Mott gasped like a fish out of water, unable to breathe, much less answer, and Lonen took a savage satisfaction in it, vising his grip. But the image of the fish reminded him of that day at Lake Scandamalion, when Chuffta landed the stardew fish and Oria scolded him for it. How full of love he’d been—and terror that he’d lose her to the seductive power of the mask. Now he’d lost her entirely and he longed to go back to that moment, to turn time to prevent the cascade of events.

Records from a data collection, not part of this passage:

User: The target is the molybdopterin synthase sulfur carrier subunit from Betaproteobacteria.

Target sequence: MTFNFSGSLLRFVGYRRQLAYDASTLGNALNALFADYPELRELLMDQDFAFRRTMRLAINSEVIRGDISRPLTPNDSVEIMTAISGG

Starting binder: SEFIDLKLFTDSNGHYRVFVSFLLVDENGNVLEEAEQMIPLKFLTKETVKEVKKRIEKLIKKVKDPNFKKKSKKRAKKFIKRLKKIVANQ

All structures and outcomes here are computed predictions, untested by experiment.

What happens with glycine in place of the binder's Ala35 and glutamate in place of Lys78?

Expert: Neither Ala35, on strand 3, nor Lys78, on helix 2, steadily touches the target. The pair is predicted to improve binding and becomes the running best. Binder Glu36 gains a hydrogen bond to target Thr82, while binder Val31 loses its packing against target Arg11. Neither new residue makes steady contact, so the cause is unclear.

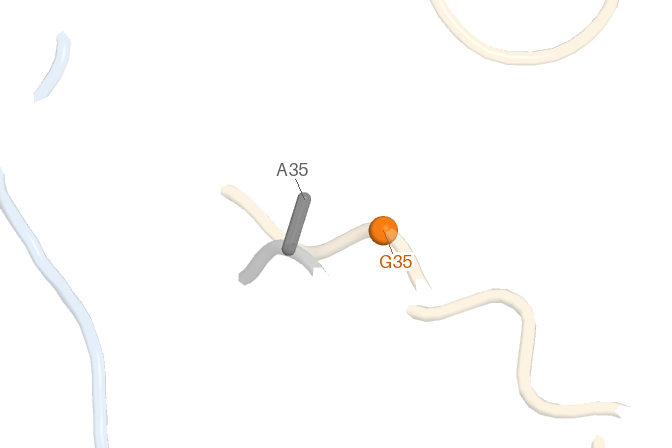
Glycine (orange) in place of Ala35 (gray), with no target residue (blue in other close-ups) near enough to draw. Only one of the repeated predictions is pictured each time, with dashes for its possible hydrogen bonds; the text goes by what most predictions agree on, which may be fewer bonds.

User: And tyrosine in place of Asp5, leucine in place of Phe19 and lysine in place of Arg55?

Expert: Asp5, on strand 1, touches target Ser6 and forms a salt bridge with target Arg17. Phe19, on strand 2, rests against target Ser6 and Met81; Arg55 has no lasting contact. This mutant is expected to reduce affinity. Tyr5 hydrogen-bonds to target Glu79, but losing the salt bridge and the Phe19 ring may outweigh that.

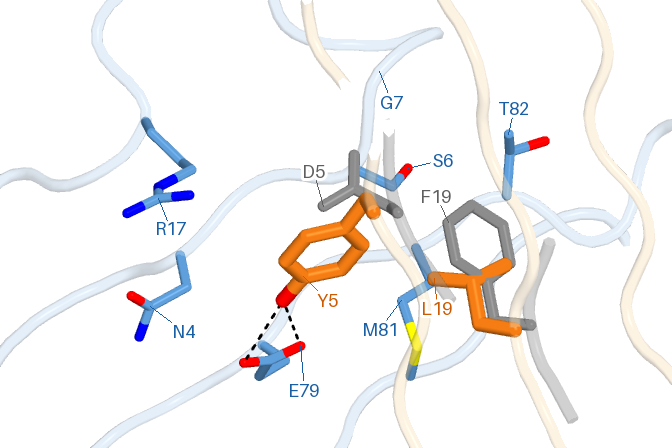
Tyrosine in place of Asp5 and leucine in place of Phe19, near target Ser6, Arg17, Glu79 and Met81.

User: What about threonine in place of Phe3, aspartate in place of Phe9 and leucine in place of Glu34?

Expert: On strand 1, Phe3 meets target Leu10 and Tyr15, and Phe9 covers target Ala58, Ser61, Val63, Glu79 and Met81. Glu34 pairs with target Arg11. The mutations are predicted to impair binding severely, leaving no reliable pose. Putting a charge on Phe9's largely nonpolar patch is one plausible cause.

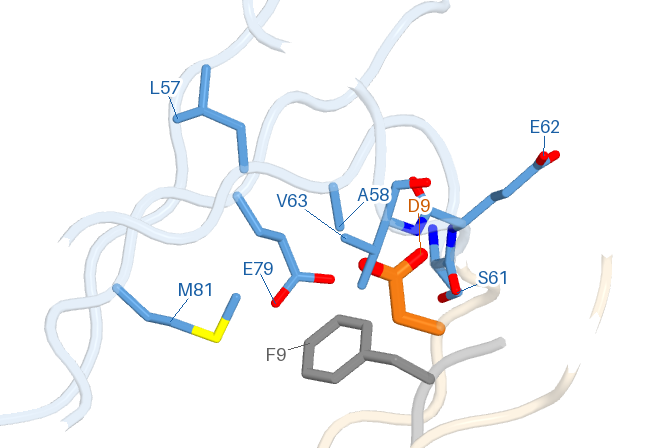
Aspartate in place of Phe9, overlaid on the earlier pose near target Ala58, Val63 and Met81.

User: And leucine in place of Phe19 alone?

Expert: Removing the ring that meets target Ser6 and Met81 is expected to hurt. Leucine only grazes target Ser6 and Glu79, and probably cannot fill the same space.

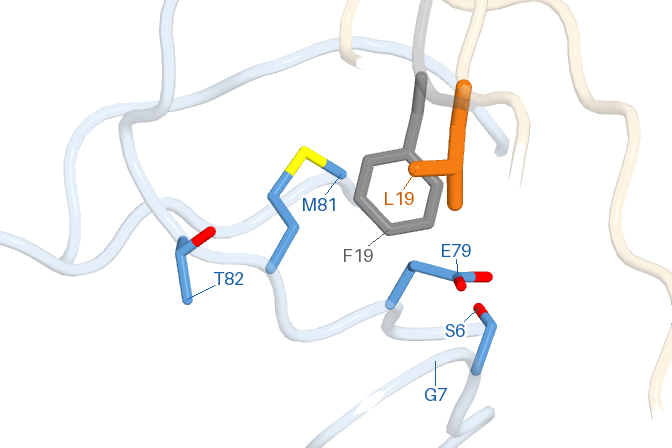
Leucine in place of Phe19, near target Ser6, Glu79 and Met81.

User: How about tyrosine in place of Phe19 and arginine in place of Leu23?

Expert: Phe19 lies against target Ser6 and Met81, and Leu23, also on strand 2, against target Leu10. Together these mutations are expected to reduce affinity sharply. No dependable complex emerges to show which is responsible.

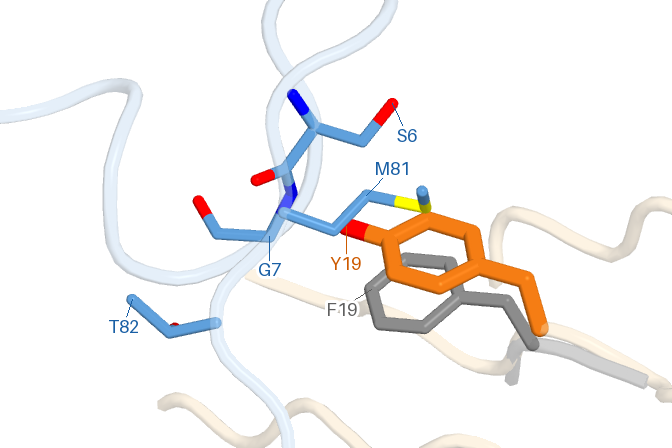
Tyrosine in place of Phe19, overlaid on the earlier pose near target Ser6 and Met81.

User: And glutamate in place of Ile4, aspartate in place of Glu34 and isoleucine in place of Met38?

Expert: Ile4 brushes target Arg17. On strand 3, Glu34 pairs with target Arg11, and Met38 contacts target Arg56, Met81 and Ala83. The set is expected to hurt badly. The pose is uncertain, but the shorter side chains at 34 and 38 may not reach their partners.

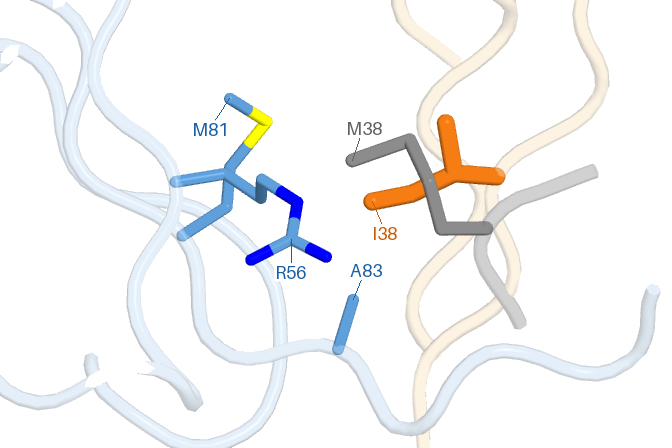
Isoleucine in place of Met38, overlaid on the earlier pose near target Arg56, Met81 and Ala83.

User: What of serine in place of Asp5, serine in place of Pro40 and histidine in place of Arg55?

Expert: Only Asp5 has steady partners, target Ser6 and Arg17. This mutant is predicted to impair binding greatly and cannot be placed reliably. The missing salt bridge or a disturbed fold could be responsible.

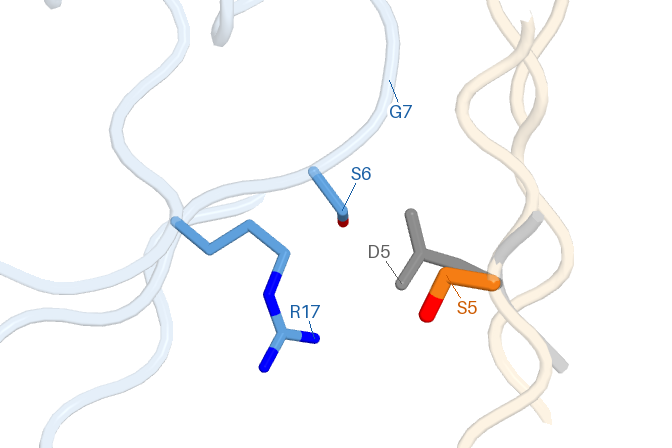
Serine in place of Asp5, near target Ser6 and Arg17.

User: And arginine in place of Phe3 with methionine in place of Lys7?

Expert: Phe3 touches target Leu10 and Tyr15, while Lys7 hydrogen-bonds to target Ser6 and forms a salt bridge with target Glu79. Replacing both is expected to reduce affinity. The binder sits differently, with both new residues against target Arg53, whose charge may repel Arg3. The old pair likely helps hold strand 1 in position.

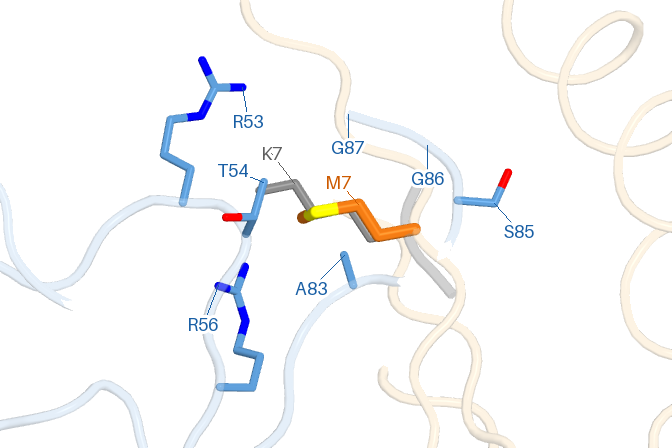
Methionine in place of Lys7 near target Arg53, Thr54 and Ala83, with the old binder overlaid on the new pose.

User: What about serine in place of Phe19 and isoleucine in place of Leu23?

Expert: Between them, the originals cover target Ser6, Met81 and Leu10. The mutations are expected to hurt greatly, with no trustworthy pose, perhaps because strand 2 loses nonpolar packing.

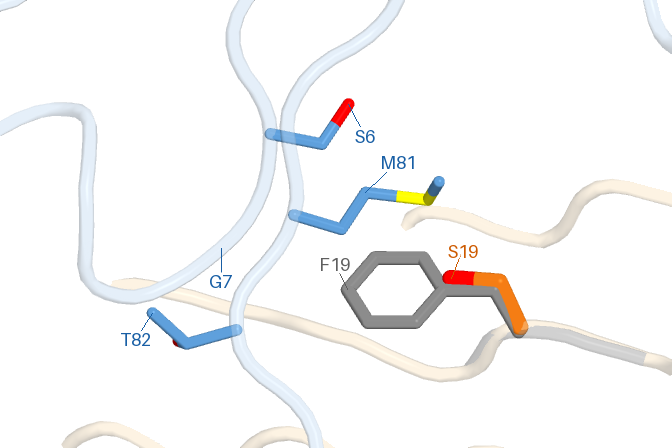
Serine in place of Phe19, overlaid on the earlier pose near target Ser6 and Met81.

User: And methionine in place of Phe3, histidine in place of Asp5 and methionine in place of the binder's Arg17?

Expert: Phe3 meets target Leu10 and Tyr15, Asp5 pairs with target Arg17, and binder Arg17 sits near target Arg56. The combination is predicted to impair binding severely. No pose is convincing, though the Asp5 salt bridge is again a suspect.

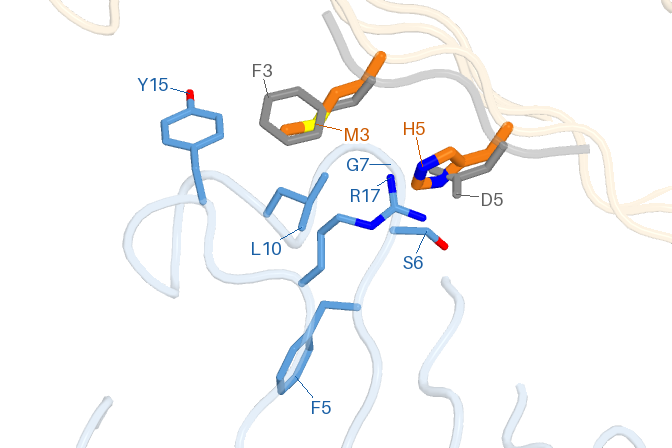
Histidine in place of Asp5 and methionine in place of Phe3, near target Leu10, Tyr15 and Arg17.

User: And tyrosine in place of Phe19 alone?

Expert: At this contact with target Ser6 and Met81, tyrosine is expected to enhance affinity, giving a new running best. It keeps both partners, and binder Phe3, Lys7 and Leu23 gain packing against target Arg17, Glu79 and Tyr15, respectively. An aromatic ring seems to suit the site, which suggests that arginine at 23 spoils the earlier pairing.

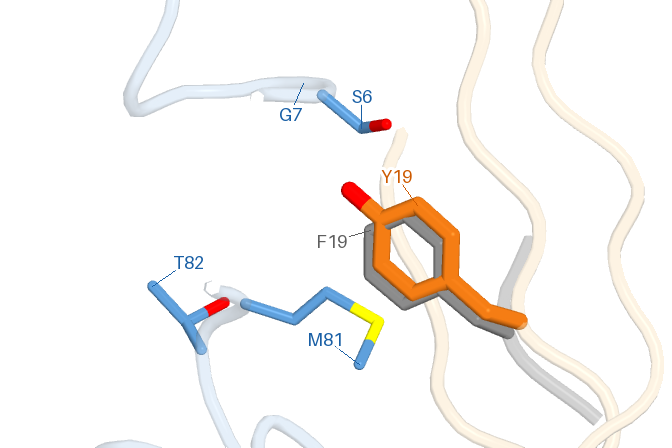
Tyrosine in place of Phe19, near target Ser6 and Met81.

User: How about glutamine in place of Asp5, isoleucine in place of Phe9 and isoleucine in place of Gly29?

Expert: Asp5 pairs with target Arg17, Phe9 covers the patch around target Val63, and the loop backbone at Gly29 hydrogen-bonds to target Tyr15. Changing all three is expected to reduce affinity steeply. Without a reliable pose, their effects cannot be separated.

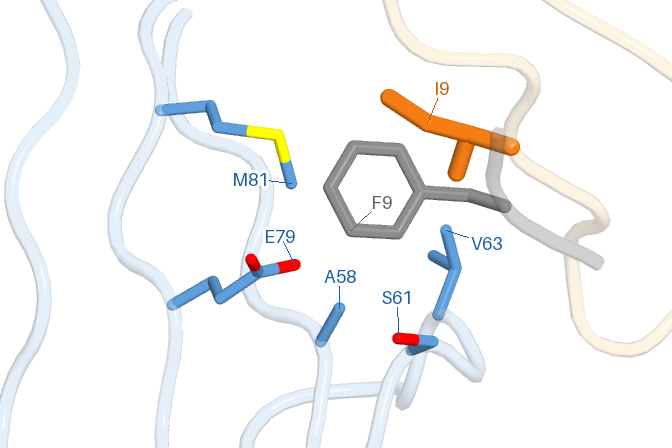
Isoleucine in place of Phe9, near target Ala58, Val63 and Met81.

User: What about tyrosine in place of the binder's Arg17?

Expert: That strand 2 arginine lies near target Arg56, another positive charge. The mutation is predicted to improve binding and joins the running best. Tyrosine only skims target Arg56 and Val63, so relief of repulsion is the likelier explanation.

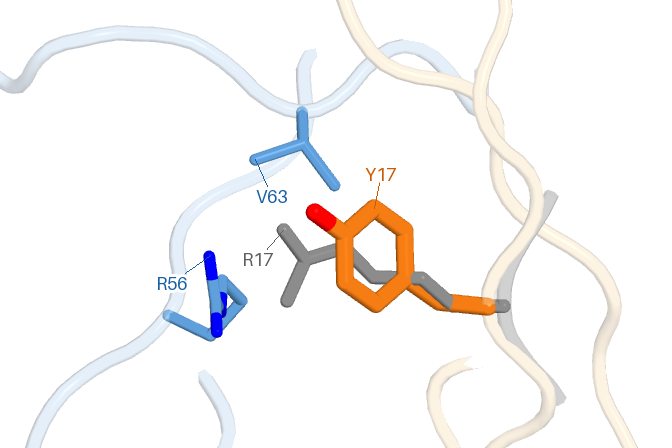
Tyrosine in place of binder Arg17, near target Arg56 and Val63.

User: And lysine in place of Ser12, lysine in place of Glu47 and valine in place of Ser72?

“Prince Lonen, sir, release the captain. Please.” Several swords pointed at him, ringing him round with lethal edges. One sharp blade lay against the arm holding Mott immobile, the face above the sword a familiar one. “Please, Your Highness,” the man urged, expression contorted with fear and dread. “Don’t make us do this.”
With a surprising amount of effort, Lonen forced his fingers to open, and Mott fell to a crumpled pile at his feet. Two men moved forward to drag him away. Lonen met the gaze of the man who’d spoken. “Nestor. I wouldn’t have expected this of you.”
Nestor met his gaze, firming his chin, though guilt crawled over his face. “It hasn’t been an easy week, Your Highness. We are simple men. Our loyalty and fealty should be simple also, not a question of choice. We’re doing our best to keep the peace.”
Lonen supposed he could understand that. Their rightful king had disappeared, slipped out like a thief in the night, with no explanation. Because no explanation was possible. “How are things in Arill City?” he asked.
“Uncomfortable, Your Highness, though guards such as we are not privy to much of what transpires.”
Hmm. That meant a lot of political wrangling behind closed doors. And conducted quietly enough that not even servants’ gossip carried it to the men at arms. “Did Queen Vycayla and her retinue arrive?”
Nestor glanced from side to side, though who he feared overhearing such a straightforward answer—one that should be common knowledge—wasn’t clear. “Yes, Your Highness. Two days ago.”
He said nothing more, and Lonen didn’t press. Whatever transpired within the royal family was beyond these men. “If you prevent me and my party from reaching Arill’s Temple before sundown, you’ll be thwarting Arill’s divine right to determine who will be King of the Destrye—and jeopardizing Captain Alyx’s life.”
Nestor, sweat rolling down his temple, swallowed hard. But his sword didn’t waver. “Begging your pardon, Your Highness, but you’ll have to sort that out with the goddess and King Nolan. We don’t dare disobey.”
“You’ll betray me but not my brother, is that it?” Lonen asked mildly, though he boiled with defeated rage. To come this close and fail… He should’ve gone back for Oria. Would she still have died if he’d kept going when he tried to turn back? The possibility throbbed with such tender agony that he had to set it aside.
“Your Highness, I—ah, I…” Nestor stammered as he groped for an answer, so Lonen waved him silent.
“Would you at least detail some men to carry Captain Alyx to the temple, so she won’t die?” he asked instead.
Nestor swallowed again, still bravely meeting Lonen’s gaze though panic lit his eyes. “Our orders are to let none of you past this point. Not until after sunset.”
Lonen stared him down another long, endless moment, then called to Fenive. “Take Captain Alyx inside and do your best to tend to her. We might as well stay warm while we wait out this treacherous imprisonment.”
He turned his back on the sweating Nestor and climbed the steps to help carry Alyx indoors, glancing back at the sound of boots on the wooden steps. Nestor starting to follow. “Not you or your men, Nestor. You can hold your vigil outdoors.”
Nestor bowed, out of habit, stopping himself halfway at an uncertain angle. “And Captain Mott? Sir?”
Lonen didn’t bother to look at the man gasping in the snow. “Let him rot for all I care.”